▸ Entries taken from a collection
____

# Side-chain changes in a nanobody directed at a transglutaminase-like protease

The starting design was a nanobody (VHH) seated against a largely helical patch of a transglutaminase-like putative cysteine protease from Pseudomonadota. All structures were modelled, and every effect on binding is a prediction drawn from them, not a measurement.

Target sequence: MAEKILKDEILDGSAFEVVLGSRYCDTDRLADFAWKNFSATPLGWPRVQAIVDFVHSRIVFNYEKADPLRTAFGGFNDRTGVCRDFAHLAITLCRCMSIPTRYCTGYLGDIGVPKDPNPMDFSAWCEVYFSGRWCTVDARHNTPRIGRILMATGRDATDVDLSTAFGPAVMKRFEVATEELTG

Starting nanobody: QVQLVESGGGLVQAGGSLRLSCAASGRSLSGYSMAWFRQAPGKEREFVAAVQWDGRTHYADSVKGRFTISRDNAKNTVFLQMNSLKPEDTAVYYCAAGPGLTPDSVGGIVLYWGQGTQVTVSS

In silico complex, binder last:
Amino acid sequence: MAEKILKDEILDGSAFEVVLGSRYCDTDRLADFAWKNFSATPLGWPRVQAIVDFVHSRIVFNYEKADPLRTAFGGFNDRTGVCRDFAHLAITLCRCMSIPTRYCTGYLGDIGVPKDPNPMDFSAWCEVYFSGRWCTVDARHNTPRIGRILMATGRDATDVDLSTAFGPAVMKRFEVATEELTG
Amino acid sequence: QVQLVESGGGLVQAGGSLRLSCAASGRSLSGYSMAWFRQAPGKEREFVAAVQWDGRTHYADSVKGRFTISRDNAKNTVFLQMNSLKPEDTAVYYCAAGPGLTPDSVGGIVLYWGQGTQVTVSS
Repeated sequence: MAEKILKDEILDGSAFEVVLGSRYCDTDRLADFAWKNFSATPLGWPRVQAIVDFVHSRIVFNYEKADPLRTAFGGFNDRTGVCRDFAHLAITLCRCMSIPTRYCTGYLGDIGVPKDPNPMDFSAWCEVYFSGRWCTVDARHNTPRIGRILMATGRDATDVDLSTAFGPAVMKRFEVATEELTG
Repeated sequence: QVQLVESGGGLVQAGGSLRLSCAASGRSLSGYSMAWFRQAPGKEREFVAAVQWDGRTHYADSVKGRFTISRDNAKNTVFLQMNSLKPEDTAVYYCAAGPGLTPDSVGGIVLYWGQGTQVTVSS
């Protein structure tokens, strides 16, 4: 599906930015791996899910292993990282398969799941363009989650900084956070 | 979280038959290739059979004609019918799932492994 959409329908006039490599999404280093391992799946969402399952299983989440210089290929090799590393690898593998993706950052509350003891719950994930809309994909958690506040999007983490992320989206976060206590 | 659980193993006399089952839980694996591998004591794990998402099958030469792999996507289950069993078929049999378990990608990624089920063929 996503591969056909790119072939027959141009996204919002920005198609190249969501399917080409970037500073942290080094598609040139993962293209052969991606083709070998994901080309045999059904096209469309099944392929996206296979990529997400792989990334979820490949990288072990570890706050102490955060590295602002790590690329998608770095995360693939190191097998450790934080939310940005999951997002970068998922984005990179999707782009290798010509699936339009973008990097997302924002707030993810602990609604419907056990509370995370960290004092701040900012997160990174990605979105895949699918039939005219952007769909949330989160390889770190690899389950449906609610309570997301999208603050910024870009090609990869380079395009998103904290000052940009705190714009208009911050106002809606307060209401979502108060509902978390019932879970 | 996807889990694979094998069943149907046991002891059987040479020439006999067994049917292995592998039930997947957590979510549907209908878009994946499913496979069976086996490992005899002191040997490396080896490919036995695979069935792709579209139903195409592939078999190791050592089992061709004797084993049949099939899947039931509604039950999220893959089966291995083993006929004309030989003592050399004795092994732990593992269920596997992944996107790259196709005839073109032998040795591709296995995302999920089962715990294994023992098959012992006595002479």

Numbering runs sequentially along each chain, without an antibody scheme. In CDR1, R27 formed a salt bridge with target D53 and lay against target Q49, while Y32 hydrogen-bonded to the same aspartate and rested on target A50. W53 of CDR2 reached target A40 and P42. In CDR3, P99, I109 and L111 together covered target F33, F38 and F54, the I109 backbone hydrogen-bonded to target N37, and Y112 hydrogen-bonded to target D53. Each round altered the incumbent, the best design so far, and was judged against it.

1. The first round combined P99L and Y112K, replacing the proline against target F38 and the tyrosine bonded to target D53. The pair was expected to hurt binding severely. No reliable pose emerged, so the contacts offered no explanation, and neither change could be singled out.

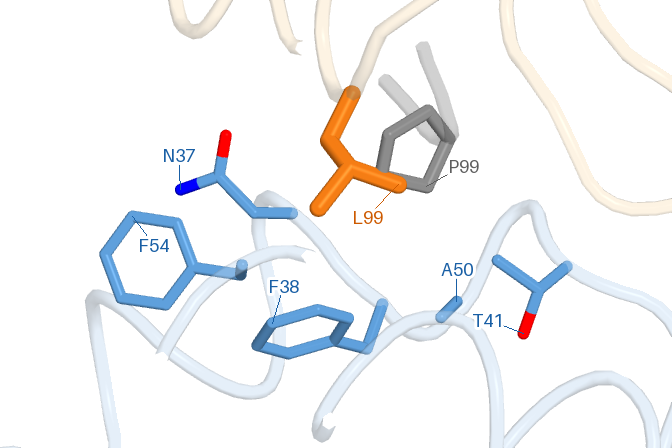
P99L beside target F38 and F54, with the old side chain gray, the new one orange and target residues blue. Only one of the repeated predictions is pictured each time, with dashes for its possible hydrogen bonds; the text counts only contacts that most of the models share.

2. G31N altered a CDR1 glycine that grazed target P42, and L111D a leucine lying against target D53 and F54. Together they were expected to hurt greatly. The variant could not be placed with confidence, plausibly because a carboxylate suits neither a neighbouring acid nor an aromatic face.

____

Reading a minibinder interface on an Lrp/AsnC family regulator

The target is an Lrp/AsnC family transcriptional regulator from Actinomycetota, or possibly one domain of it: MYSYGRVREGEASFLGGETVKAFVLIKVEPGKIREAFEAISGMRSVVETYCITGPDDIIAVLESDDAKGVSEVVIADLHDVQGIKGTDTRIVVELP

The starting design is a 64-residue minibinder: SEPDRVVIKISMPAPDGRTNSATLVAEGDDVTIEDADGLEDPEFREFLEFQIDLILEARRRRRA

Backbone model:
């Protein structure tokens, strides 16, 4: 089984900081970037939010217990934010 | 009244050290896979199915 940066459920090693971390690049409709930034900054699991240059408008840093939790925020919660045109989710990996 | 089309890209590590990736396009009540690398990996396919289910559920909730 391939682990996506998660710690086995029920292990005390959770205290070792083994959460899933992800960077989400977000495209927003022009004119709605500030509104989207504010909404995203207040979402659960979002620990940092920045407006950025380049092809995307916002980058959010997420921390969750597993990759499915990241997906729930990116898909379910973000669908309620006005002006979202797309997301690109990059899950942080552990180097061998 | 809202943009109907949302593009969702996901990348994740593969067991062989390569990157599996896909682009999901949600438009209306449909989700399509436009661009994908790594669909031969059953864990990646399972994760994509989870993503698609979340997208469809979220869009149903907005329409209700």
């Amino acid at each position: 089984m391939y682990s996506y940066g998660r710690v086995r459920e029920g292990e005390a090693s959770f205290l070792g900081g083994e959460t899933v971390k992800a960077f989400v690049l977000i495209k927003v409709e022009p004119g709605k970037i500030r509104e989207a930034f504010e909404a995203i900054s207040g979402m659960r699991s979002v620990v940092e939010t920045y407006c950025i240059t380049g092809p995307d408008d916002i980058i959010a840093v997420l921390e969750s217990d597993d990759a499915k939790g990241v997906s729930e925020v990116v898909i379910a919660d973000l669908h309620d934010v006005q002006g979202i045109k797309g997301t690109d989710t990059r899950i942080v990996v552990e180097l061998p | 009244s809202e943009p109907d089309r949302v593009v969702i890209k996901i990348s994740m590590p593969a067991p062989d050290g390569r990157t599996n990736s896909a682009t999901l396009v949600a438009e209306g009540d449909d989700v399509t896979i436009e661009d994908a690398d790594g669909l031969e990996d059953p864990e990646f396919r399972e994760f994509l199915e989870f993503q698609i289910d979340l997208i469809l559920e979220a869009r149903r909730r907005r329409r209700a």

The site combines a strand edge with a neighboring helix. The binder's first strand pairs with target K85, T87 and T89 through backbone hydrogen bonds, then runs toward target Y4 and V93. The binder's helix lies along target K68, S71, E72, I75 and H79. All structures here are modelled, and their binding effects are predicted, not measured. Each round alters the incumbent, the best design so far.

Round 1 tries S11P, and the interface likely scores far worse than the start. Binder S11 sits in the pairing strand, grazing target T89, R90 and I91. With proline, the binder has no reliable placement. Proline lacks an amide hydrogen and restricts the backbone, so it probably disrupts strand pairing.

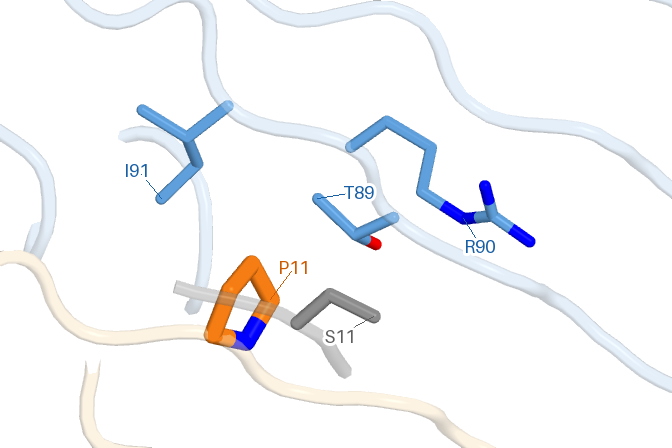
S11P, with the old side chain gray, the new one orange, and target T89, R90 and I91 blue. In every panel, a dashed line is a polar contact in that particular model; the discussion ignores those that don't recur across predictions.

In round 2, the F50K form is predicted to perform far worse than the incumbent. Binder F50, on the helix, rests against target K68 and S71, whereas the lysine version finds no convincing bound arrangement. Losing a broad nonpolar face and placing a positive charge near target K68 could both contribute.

____

▸ Problem
Where a line of the records has the string "hurt", return that line.

▸ Output below
1. The first round combined P99L and Y112K, replacing the proline against target F38 and the tyrosine bonded to target D53. The pair was expected to hurt binding severely. No reliable pose emerged, so the contacts offered no explanation, and neither change could be singled out.
2. G31N altered a CDR1 glycine that grazed target P42, and L111D a leucine lying against target D53 and F54. Together they were expected to hurt greatly. The variant could not be placed with confidence, plausibly because a carboxylate suits neither a neighbouring acid nor an aromatic face.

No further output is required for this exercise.